=== PROBLEM TO SOLVE ===
Would you copy only the lines below, from the one containing "Analyst: The arginine" through the very last one, leaving the pictures out?

━━ MATERIAL PROVIDED ━━

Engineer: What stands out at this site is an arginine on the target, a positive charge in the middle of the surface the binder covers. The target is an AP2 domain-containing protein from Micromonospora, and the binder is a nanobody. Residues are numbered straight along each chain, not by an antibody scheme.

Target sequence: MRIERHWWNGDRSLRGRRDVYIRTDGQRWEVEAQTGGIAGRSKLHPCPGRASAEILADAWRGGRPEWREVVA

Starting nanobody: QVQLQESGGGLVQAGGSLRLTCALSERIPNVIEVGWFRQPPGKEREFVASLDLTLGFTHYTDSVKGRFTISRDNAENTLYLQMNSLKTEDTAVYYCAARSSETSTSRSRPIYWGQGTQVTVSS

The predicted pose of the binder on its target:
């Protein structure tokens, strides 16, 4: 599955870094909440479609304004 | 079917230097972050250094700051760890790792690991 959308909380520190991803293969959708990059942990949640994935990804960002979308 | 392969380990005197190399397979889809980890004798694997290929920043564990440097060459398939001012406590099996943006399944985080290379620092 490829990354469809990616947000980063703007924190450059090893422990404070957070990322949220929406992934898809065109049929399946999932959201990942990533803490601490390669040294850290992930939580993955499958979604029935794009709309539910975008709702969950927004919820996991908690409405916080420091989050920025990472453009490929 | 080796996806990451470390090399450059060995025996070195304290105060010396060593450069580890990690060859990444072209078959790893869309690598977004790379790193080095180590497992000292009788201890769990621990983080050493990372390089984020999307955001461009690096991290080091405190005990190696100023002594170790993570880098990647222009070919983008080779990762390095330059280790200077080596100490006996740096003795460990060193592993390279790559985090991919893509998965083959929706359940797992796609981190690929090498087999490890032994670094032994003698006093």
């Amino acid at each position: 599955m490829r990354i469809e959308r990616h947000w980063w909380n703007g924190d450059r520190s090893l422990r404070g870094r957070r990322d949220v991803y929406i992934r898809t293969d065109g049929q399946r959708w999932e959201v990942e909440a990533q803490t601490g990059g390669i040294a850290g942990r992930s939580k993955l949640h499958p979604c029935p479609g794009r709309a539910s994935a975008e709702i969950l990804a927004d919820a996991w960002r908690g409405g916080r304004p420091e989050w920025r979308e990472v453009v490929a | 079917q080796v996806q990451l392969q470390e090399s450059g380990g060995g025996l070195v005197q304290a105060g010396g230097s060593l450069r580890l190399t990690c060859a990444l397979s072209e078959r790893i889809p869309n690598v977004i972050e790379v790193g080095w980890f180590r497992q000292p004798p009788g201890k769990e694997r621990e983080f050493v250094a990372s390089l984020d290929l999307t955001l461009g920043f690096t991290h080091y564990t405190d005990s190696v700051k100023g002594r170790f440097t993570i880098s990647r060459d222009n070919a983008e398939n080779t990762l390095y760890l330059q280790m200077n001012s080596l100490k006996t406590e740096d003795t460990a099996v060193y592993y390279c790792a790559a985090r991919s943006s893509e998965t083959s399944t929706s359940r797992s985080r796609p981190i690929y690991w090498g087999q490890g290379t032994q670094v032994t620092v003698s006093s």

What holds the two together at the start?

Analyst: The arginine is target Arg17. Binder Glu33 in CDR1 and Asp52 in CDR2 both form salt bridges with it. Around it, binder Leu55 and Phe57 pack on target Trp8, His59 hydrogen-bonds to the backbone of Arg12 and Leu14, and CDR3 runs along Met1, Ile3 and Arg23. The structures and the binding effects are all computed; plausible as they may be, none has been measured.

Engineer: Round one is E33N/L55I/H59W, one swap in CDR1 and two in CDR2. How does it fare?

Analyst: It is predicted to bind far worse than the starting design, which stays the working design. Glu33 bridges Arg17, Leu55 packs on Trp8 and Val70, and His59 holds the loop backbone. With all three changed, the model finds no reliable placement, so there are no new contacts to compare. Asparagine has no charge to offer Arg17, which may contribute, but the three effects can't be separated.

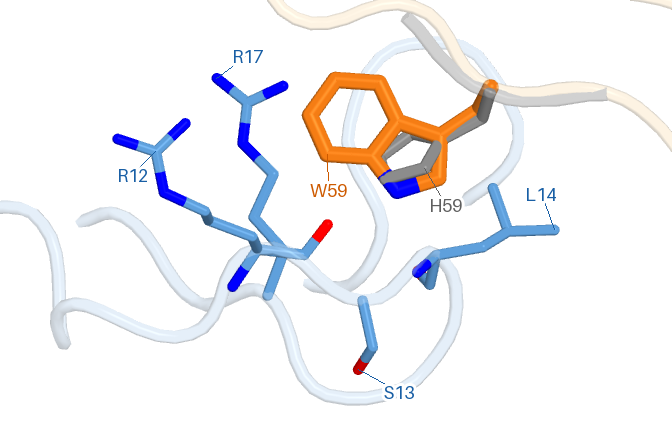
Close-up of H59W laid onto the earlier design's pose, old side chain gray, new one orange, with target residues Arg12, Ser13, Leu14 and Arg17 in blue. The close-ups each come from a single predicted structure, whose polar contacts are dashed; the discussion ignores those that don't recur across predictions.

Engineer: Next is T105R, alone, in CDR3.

━━━

=== ANSWER SPACE ===
Analyst: The arginine is target Arg17. Binder Glu33 in CDR1 and Asp52 in CDR2 both form salt bridges with it. Around it, binder Leu55 and Phe57 pack on target Trp8, His59 hydrogen-bonds to the backbone of Arg12 and Leu14, and CDR3 runs along Met1, Ile3 and Arg23. The structures and the binding effects are all computed; plausible as they may be, none has been measured.

Engineer: Round one is E33N/L55I/H59W, one swap in CDR1 and two in CDR2. How does it fare?

Analyst: It is predicted to bind far worse than the starting design, which stays the working design. Glu33 bridges Arg17, Leu55 packs on Trp8 and Val70, and His59 holds the loop backbone. With all three changed, the model finds no reliable placement, so there are no new contacts to compare. Asparagine has no charge to offer Arg17, which may contribute, but the three effects can't be separated.

Close-up of H59W laid onto the earlier design's pose, old side chain gray, new one orange, with target residues Arg12, Ser13, Leu14 and Arg17 in blue. The close-ups each come from a single predicted structure, whose polar contacts are dashed; the discussion ignores those that don't recur across predictions.

Engineer: Next is T105R, alone, in CDR3.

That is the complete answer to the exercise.